Я подумал, что он похож на щенка, который очень рассчитывает на то, что его погладят по голове.
— Пока хватит, — ответил я.
— Что вы хотите, чтобы я сделал? Сэр Клинтон Манн написал мне, что я должен предоставить себя в ваше полное распоряжение без всяких ограничений. Я сделаю для вас, мистер Гансерт, все, что будет в моих силах…
— Возвращайтесь в Берген, — оборвал его я, — и будьте на телефоне. Какой у вас номер?
— Берген 155 102.
— Отлично. И выясните, кто заблокировал получение ордера на эксгумацию.
— Хорошо. Обязательно сделаю. И буду ждать вашего звонка.
Я направился к двери, и он бросился за мной.
— Если не возражаете, я уеду сегодня же. Вечером отправляется пароход до Балестранда. В Балестранде гораздо теплее. У вас тут свое судно, да? Вы тоже идете в Балестранд?
— Я не знаю, — ответил я.
У меня в мозгу постепенно формировалась пока еще смутная идея, и я был очень рад тому, что он уезжает.
— Тогда я буду ждать вашего звонка. Все, что будет в моих силах…
— Да, я вам позвоню, — снова оборвал его я и начал спускаться по лестнице, ведущей к входной двери.
На улице я в нерешительности остановился. Потом, вместо того чтобы повернуть налево, туда, где находилась пристань, я повернул направо и медленно пошел к церкви.
Она в полном одиночестве стояла на небольшом возвышении в некотором удалении от отеля. Выкрашенные белой краской стены блестели в косых лучах вечернего солнца. Яркая и веселая церквушка казалась сказочной на мрачном фоне узкого и извилистого фьорда. Над длинной, усеянной валунами долиной громоздились холодные и неприступные горы, укрытые сверкающим белым снежным покрывалом. За кладбищем шумел ручей, стремительно несущийся с гор к фьорду.

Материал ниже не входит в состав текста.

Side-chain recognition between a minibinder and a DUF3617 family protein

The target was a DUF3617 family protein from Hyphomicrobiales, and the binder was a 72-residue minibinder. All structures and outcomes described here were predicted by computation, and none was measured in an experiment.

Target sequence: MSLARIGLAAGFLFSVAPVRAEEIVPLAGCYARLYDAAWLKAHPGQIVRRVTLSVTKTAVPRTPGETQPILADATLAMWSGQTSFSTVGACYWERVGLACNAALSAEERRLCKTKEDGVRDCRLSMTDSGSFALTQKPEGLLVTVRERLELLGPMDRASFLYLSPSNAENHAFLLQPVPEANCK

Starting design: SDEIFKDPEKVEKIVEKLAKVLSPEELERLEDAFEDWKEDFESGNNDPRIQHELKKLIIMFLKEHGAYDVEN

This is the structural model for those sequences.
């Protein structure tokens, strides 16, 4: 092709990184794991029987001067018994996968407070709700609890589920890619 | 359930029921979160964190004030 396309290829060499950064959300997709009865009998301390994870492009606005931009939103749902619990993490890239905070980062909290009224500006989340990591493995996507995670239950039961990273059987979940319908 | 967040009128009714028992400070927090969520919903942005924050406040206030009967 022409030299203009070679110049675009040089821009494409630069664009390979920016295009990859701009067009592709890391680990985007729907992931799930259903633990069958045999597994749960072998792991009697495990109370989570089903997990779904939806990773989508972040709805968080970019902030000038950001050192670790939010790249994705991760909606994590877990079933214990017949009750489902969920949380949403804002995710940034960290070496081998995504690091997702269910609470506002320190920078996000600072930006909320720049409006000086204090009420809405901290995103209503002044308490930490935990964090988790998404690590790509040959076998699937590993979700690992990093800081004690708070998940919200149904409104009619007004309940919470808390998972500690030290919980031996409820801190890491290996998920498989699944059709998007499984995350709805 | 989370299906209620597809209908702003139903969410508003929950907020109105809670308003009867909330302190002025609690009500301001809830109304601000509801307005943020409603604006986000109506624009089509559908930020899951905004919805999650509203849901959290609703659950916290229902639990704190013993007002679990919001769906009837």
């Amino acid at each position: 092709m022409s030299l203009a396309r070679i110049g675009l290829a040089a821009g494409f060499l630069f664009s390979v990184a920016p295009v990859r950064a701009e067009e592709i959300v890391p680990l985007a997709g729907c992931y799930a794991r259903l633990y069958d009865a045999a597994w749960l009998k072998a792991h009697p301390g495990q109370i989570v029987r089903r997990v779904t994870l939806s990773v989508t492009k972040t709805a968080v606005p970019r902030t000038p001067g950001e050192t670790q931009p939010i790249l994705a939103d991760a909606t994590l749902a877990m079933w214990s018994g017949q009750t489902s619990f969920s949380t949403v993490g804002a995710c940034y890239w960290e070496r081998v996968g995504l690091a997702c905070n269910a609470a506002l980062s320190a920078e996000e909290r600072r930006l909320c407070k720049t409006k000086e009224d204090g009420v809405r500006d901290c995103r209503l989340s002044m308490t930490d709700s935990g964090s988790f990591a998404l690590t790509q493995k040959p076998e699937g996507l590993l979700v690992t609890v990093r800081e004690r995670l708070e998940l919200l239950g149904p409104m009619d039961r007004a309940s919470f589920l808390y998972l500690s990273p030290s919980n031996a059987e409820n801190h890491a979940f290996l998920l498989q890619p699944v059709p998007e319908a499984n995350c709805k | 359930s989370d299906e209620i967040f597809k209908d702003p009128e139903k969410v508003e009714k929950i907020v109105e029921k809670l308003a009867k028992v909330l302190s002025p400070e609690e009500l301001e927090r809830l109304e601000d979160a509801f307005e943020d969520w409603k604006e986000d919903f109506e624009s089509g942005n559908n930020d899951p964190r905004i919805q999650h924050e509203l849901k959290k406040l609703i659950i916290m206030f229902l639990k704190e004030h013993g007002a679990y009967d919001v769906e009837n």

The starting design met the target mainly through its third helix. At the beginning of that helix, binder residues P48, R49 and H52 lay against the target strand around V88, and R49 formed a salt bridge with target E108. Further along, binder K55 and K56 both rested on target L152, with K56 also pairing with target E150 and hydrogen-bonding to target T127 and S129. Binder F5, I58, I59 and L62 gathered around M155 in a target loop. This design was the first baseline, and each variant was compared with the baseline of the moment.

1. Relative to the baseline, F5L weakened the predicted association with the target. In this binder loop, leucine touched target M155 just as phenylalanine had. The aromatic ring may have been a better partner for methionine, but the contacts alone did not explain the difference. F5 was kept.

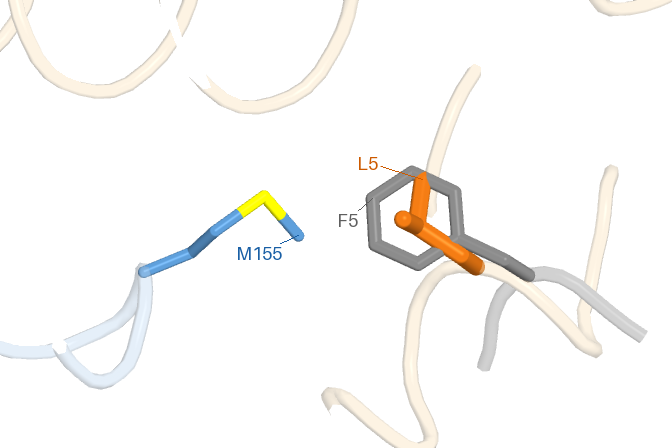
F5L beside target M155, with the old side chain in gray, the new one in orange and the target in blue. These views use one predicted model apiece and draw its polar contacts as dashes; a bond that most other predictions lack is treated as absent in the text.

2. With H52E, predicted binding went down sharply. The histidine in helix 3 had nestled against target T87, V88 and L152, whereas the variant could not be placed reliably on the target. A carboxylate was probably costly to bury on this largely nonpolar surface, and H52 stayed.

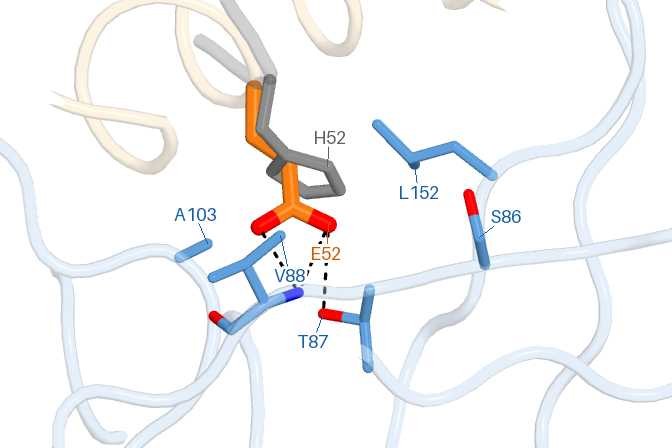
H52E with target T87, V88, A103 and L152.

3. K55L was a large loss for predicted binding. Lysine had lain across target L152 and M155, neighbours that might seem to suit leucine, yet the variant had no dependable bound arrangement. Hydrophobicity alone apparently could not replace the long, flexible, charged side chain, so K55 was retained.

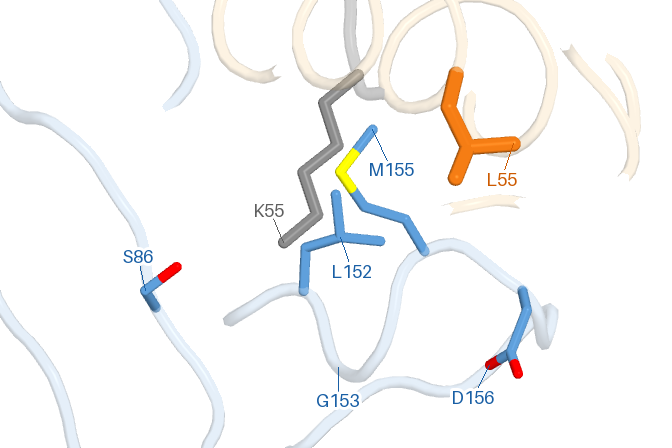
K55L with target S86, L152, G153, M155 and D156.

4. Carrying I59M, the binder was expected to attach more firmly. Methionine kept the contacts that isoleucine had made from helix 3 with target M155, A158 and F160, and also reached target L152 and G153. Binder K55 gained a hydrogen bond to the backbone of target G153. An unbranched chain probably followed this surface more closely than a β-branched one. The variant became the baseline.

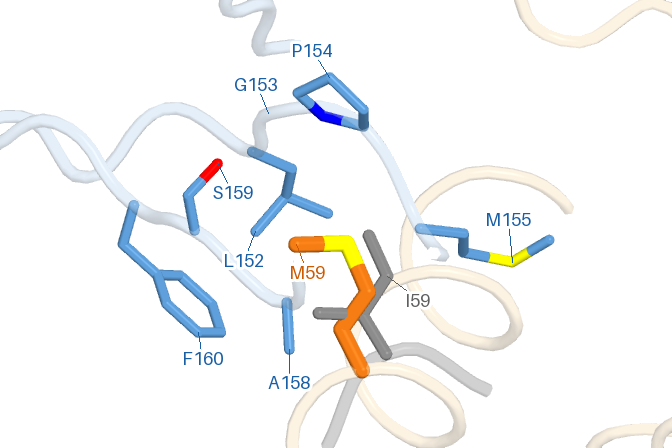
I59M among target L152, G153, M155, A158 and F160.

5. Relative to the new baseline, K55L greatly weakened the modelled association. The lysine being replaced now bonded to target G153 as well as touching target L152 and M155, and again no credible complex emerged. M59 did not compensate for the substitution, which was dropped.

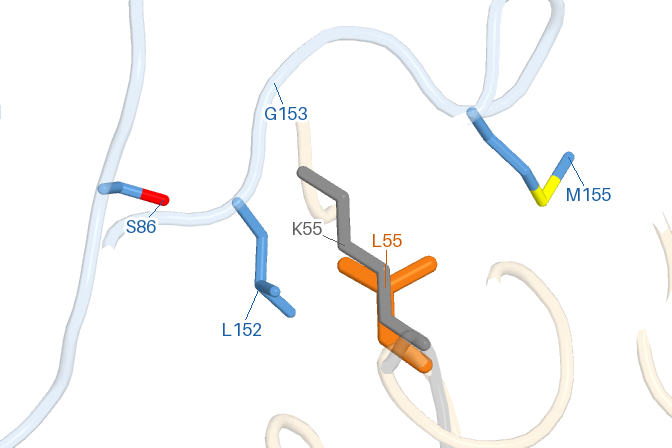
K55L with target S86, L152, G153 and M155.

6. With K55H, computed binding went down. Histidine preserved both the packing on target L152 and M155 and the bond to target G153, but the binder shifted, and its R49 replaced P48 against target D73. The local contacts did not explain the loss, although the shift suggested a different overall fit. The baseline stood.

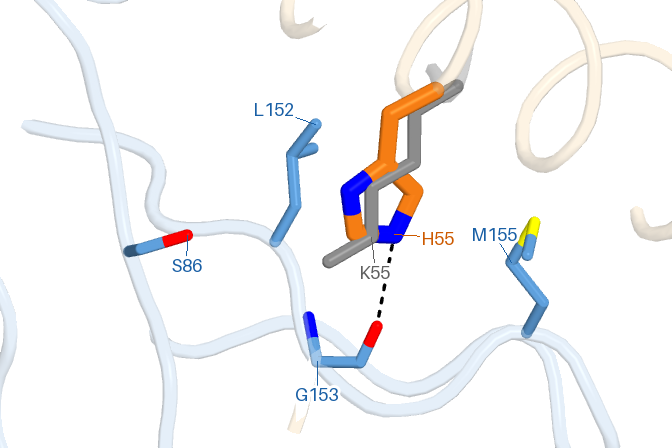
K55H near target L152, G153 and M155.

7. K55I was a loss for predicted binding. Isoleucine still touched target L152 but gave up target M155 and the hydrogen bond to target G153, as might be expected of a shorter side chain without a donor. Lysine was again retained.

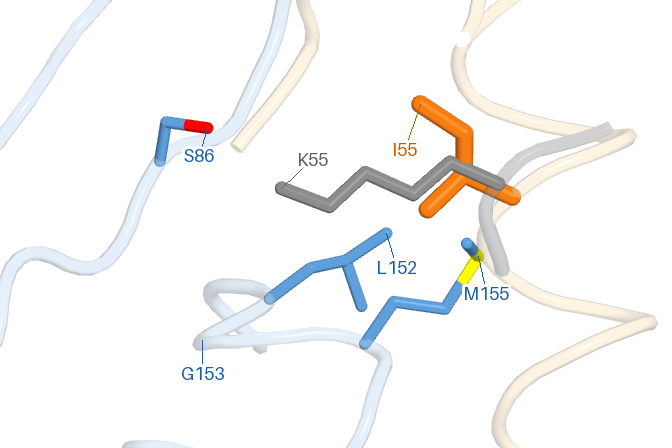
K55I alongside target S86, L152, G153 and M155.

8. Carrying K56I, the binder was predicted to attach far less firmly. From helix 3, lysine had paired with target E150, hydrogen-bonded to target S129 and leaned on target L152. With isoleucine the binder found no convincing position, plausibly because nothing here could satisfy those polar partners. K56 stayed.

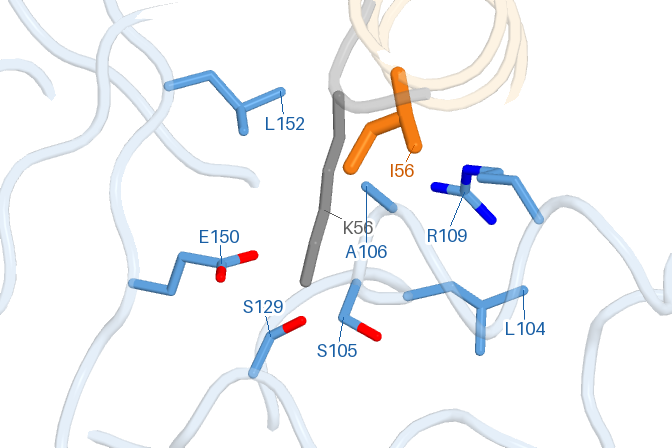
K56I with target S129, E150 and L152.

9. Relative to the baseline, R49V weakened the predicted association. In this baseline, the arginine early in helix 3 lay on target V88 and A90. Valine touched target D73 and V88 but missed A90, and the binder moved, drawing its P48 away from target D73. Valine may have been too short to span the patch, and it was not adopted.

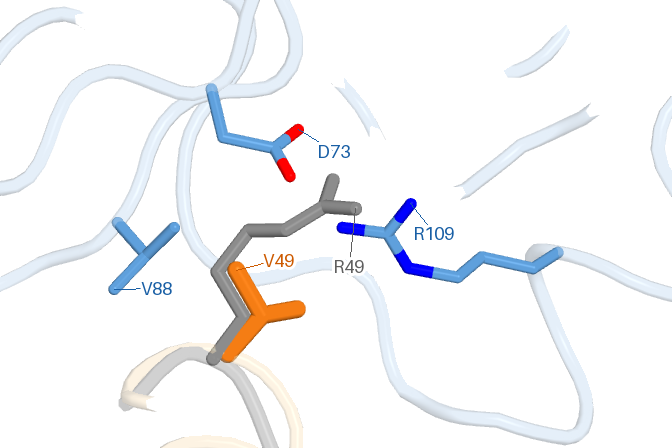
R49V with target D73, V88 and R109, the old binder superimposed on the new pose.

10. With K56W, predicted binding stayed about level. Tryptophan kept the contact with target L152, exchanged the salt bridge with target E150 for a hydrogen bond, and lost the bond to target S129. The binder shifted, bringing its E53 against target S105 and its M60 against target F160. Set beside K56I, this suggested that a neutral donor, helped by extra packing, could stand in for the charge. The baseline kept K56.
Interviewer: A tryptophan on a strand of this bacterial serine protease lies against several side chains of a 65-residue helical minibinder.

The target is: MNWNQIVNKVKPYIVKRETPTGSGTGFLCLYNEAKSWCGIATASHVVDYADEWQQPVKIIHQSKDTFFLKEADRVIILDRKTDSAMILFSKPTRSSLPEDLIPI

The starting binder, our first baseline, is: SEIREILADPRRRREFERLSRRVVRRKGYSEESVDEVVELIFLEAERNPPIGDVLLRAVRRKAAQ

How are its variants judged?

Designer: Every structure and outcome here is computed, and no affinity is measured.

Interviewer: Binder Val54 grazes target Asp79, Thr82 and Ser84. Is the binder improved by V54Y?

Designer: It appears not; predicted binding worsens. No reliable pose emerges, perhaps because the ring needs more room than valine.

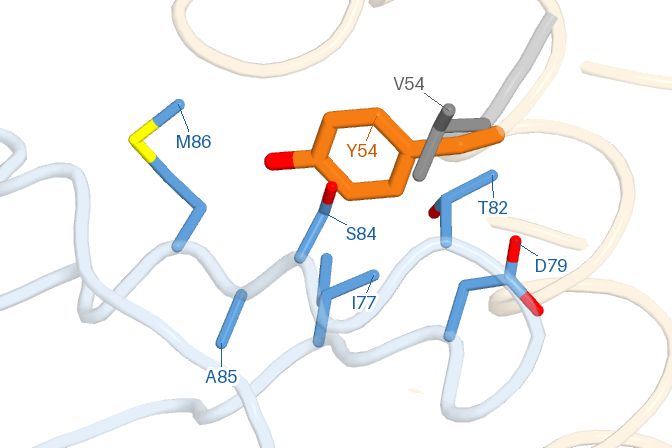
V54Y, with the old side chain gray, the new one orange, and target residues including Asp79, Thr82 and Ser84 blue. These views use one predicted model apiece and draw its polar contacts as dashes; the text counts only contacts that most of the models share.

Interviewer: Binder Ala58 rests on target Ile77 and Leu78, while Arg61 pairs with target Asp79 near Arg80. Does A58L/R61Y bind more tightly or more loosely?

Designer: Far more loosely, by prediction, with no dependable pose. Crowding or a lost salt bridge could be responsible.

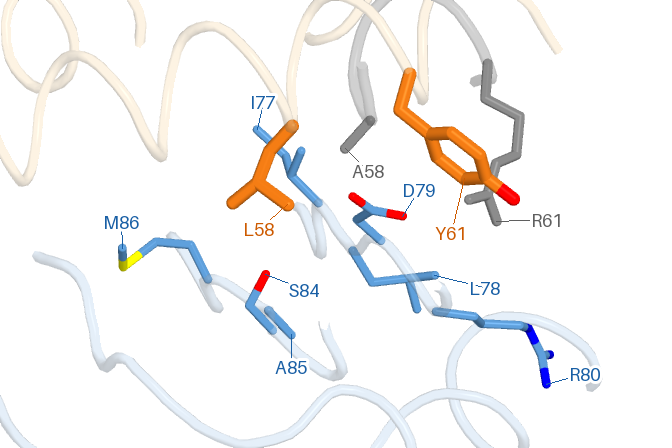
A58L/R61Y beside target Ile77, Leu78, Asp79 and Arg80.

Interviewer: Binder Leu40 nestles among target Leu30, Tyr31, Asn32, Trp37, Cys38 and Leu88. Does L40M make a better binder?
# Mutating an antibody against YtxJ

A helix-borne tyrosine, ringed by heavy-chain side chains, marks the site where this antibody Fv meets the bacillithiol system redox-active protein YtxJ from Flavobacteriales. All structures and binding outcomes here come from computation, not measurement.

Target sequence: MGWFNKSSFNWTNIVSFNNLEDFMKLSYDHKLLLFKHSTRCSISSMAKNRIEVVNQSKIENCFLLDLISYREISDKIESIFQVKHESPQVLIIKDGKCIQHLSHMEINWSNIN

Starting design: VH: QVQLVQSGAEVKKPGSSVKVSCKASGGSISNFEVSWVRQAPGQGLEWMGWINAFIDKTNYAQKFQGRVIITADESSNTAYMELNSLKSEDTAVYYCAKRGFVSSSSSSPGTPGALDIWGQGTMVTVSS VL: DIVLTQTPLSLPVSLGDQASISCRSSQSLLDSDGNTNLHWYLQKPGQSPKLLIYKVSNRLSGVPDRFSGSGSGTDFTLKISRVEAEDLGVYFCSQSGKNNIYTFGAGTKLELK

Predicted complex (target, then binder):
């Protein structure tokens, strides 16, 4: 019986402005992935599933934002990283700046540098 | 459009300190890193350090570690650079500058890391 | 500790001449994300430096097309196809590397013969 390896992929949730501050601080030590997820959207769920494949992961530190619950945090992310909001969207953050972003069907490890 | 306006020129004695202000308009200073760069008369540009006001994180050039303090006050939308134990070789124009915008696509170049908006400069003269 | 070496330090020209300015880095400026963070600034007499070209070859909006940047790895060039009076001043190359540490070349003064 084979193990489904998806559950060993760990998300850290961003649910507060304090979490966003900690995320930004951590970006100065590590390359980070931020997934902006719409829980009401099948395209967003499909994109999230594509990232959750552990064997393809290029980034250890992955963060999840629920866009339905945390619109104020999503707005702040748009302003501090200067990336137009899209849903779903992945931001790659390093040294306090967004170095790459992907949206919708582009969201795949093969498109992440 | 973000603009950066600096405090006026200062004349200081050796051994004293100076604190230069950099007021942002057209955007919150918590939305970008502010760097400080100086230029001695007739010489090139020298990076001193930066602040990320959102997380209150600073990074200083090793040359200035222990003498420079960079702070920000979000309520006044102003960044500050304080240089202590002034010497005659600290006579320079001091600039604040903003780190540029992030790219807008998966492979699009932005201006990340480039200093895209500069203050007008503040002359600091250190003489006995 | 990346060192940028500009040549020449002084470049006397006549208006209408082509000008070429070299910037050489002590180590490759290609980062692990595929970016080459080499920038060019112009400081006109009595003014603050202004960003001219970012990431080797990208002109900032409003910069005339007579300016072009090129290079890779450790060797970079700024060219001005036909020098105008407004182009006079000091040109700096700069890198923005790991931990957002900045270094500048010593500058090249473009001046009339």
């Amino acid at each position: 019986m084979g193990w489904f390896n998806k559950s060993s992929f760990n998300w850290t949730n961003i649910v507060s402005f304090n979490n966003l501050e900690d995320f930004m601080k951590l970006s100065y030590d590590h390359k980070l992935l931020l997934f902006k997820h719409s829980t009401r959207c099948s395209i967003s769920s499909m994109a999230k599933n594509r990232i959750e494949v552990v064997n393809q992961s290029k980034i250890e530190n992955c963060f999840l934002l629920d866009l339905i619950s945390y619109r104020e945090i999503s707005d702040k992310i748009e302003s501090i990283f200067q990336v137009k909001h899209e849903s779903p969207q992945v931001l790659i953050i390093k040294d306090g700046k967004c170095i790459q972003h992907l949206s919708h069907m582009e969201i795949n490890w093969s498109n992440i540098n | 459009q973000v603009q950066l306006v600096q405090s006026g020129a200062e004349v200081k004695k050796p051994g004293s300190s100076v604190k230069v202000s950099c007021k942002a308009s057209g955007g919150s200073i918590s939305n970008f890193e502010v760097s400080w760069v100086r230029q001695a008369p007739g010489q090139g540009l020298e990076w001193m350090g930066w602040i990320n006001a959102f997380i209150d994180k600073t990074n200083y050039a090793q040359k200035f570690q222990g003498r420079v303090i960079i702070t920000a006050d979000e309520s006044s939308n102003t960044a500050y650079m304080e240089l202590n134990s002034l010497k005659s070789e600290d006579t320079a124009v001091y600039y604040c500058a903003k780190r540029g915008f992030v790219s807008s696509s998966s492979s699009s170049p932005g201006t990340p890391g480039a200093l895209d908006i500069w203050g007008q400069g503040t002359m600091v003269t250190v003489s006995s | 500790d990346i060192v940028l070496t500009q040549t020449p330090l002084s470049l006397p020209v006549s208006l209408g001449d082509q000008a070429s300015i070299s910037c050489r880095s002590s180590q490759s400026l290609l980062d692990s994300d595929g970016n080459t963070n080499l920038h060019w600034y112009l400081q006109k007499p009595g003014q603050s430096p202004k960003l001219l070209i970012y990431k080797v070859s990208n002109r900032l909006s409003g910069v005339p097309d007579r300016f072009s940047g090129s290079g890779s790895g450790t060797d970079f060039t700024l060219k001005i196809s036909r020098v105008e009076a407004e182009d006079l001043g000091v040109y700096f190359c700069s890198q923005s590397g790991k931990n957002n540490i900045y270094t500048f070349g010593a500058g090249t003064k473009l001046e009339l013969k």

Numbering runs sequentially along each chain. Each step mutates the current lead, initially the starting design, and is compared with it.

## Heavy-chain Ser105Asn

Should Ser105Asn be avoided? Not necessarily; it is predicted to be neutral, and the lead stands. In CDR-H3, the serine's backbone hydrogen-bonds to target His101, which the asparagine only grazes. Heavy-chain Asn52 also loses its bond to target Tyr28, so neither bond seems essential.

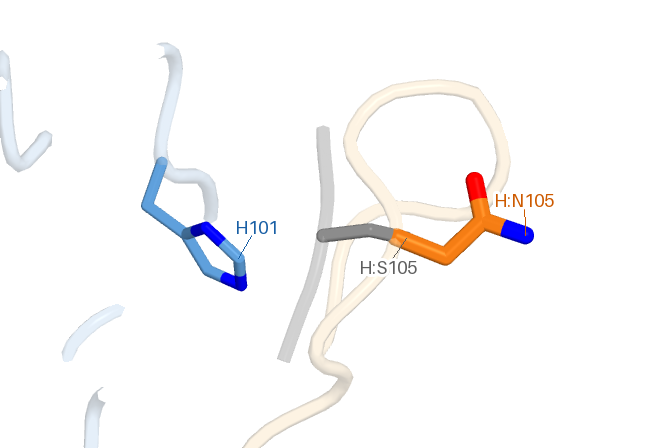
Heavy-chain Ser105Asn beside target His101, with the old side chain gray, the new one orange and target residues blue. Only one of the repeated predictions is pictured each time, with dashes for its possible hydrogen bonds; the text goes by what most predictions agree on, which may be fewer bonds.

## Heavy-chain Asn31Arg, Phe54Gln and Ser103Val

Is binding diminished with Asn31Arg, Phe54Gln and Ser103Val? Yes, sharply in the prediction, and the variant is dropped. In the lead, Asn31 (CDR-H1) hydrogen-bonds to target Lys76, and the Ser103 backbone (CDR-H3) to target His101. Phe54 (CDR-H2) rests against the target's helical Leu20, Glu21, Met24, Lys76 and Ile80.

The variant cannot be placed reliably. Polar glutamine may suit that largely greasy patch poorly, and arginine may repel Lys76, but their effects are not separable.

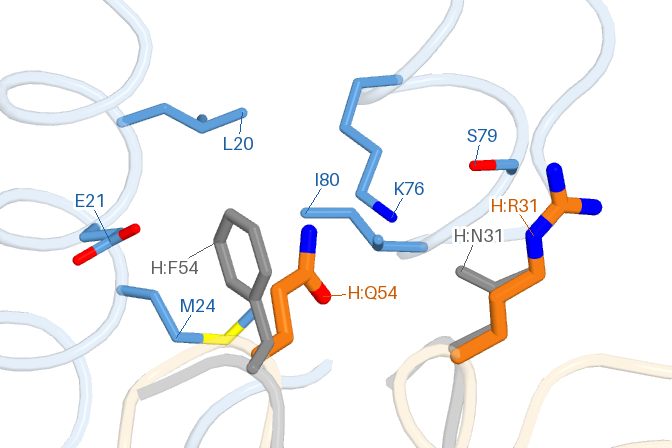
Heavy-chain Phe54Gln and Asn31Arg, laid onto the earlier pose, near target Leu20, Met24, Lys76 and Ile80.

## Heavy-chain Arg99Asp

Я открыл ворота и по дорожке пошел к церкви, по пути осматривая могилы. Над некоторыми стояли каменные памятники, но многие захоронения были отмечены простыми деревянными крестами, на которых черной краской были написаны имена усопших. Тень от церкви протянулась через кладбище до самого берега фьорда. То, что я искал, оказалось ярко освещено солнцем, поскольку находилось на самом краю. Это был свежевыкрашенный крест с именем Бернт Ольсен. Он выглядел в точности как в той газетной вырезке — маленький белый крест на фоне белой церквушки. Что не попало в кадр, так это вздымающиеся за церковью горы. Не передавал снимок и холодной отчужденности этого места.
Я вспомнил, каким Фарнелл был в Родезии. Он часто говорил о таких местах, как это. Он мог часами рассказывать о снегах, расположенных высоко в горах ледниках и разрезающих эти горы узких фьордах, пока чад от лампы наполнял нашу хижину, а уровень виски в бутылке неуклонно понижался. Тогда эти места практически невозможно было себе представить, потому что там, где мы находились, стояла неимоверная сушь и земля рассыпалась в пыль под палящим солнцем. Но теперь я понял, о чем он тогда мне говорил. И я был рад тому, что его похоронили здесь, в земле, которую он любил и ради богатств которой пожертвовал всем, что у него было.